Laz Kızı Kolejde |18•

4.7K 306 6
                                    

MEDYA : NEFES

Burnumu peçeteye sesli bir şekilde sildikten sonra peçeteye bakmadan yatağın yanına doğru fırlattım. Hasta hasta midem mi bulansındı?! "kızım ya ne kadar iğrençsin!"

Buğra abime şirince güldükten sonra bilgisayardaki filmi ayarladım. Sırtımı abimin göğsüne yasladıktan sonra dram filminin başlangıcı ile kıkırdadım. "senin ağzını seveyim Evrim."

Buğra abimin dediğine kıkır kıkır gülmeye devam ederken gıcıklık yapıp 'değiştir' demesin diye bir şey demeden sadece sustum.

Elimdeki peçeteyi burnuma dayadıktan sonra sesli bir şekilde sildim. Abim sesini kontrol edemeden bağırdığında dediği şeye kahkaha attım. "yuh anasını satayım, yuh!"

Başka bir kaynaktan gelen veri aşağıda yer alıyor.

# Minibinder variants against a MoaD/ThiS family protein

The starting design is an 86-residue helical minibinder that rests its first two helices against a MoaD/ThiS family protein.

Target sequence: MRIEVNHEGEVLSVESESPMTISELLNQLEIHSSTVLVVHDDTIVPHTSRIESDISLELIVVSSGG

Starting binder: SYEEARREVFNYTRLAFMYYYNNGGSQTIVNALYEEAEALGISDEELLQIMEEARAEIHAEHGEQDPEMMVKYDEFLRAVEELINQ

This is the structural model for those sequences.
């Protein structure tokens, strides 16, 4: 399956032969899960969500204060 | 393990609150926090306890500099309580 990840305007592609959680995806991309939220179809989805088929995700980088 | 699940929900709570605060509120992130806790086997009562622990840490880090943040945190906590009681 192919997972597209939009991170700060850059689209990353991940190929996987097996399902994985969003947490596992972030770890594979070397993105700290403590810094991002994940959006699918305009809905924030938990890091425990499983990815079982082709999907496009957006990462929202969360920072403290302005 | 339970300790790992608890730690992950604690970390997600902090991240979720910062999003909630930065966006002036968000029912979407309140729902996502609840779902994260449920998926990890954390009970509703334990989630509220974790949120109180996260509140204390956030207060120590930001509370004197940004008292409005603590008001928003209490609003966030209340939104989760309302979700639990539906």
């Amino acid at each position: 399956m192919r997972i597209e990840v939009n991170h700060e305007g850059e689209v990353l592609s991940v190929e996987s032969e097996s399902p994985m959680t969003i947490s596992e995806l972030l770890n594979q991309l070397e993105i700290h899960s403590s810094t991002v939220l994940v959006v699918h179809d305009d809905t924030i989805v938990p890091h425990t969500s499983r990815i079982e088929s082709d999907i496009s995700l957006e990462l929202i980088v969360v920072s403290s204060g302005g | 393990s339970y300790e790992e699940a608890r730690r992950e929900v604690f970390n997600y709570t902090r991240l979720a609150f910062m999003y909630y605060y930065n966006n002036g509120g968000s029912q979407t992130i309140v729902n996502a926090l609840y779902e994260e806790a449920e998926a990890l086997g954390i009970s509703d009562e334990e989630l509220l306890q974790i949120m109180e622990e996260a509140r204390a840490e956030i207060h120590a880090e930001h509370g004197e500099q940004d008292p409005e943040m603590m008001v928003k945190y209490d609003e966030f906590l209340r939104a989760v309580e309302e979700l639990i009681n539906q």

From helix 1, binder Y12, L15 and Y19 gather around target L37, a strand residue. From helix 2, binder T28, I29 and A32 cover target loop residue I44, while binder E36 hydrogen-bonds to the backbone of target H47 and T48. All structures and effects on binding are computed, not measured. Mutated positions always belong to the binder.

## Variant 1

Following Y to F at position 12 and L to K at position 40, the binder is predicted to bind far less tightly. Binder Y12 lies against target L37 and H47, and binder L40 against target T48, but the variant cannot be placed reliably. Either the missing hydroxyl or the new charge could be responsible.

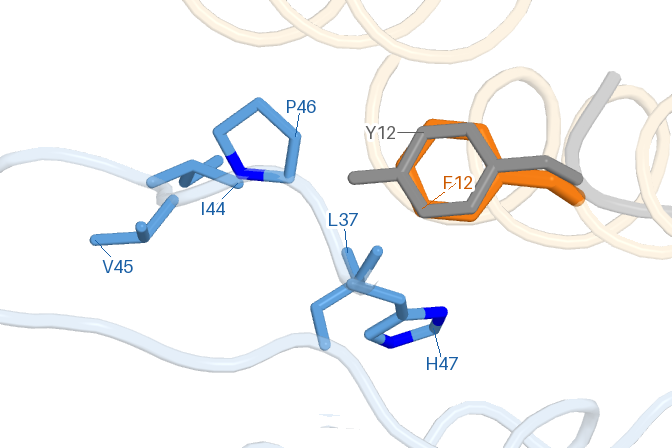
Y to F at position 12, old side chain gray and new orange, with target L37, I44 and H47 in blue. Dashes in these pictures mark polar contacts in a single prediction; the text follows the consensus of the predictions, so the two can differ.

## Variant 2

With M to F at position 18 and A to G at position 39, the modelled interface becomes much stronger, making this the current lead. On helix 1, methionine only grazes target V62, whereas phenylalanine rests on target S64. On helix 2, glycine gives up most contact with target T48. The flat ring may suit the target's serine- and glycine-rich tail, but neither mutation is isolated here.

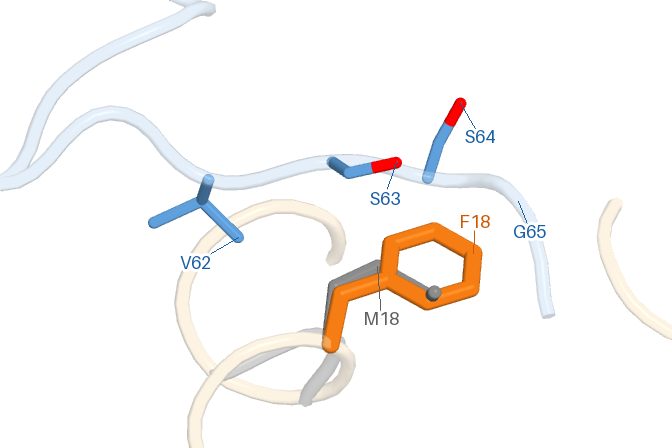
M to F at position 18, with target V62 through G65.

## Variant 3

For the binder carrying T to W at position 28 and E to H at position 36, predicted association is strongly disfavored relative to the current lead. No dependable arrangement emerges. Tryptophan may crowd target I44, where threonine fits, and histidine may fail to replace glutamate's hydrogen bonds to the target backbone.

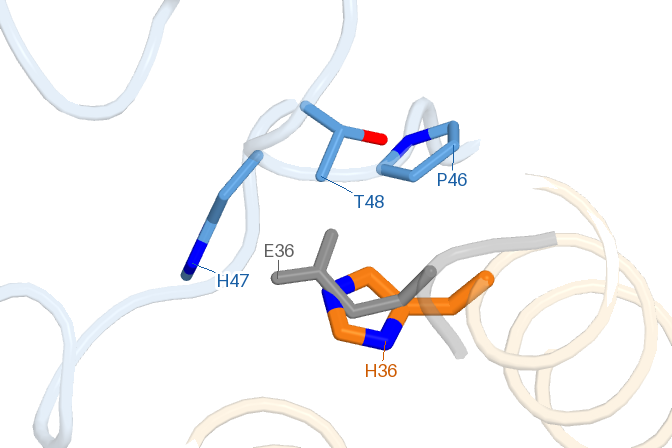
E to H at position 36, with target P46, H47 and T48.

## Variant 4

Benim gülme şeklime kısa zamanda bir süre sonra o da güldüğünde ikimizde durmadan kahkaha atmaya başladık. Birden kapının açılması ile gülmemiz yarım kesilirken Babaannem ve Burak abim içeriye girdi. "kizum iyu misuniz?"

Babaannemin dediğine abimle omuz silkip birbirimize bakarak güldük. Burak abim yanımıza gelip elini alnıma koyarak ilk benim daha sonra Buğra abimin ateşini ölçtükten sonra kaşları çatıldı. "hastaneye gitmek ister misiniz?"

Buğra abim ile başımızı iki yana hızlıca sallayıp birbirimize sıkıca sarıldık. "akşama ortaklar geliyor hasta masta dinlemem ineceksiniz aşağı!"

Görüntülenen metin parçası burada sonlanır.